------ MATERIAL PROVIDED ------

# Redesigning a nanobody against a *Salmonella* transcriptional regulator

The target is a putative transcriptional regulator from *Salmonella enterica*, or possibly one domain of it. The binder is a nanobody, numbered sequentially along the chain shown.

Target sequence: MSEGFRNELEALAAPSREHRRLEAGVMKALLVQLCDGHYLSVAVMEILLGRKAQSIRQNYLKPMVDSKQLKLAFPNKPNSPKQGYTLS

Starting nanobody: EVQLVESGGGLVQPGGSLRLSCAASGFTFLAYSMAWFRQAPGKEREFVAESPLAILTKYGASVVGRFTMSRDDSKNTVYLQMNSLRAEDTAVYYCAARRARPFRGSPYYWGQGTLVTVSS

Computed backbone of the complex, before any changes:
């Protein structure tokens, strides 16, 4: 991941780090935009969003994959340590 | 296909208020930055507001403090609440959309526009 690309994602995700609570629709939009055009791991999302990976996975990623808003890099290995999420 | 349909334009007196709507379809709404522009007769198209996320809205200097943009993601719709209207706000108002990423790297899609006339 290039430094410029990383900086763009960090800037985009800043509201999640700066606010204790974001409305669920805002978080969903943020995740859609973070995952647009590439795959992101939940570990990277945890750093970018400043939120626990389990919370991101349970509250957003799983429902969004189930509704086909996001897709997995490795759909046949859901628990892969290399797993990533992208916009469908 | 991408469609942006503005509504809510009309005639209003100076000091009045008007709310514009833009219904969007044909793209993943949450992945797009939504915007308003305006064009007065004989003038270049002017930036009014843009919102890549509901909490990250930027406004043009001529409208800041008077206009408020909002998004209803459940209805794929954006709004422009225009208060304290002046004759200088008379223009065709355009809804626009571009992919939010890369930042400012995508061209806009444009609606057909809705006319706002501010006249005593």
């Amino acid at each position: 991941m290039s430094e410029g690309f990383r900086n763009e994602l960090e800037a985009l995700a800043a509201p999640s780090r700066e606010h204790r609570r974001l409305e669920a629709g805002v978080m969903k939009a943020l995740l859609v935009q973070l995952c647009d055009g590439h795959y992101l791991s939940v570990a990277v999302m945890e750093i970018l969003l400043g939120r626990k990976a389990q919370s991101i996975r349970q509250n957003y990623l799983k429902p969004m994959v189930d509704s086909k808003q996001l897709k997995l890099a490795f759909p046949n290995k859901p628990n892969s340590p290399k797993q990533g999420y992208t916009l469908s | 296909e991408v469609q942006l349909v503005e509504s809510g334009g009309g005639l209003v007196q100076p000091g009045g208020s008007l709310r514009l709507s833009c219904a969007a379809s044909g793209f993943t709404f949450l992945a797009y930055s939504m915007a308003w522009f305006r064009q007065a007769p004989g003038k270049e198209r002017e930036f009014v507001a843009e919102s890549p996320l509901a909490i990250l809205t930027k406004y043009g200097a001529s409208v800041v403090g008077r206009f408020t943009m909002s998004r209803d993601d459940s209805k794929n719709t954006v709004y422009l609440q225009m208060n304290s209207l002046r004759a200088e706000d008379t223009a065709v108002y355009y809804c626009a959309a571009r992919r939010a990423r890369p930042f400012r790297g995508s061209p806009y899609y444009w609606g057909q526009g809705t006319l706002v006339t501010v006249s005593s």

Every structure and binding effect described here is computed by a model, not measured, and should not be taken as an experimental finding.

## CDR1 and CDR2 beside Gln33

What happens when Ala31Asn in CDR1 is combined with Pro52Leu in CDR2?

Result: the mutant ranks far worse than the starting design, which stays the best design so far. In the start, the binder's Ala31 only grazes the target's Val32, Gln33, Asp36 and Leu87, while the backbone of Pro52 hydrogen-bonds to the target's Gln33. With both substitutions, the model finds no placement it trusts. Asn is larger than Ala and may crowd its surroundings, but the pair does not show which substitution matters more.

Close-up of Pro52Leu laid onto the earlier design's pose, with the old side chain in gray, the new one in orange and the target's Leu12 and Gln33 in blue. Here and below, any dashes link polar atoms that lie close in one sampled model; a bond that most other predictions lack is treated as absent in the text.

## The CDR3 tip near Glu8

------

**ABOUT THIS EXERCISE:**
Which lines run from the one holding "The target is" through the one holding "Computed backbone of" in the records above? Repeat them exactly, both included, and nothing more.

**EXERCISE SOLUTION:**
The target is a putative transcriptional regulator from *Salmonella enterica*, or possibly one domain of it. The binder is a nanobody, numbered sequentially along the chain shown.

Target sequence: MSEGFRNELEALAAPSREHRRLEAGVMKALLVQLCDGHYLSVAVMEILLGRKAQSIRQNYLKPMVDSKQLKLAFPNKPNSPKQGYTLS

Starting nanobody: EVQLVESGGGLVQPGGSLRLSCAASGFTFLAYSMAWFRQAPGKEREFVAESPLAILTKYGASVVGRFTMSRDDSKNTVYLQMNSLRAEDTAVYYCAARRARPFRGSPYYWGQGTLVTVSS

Computed backbone of the complex, before any changes:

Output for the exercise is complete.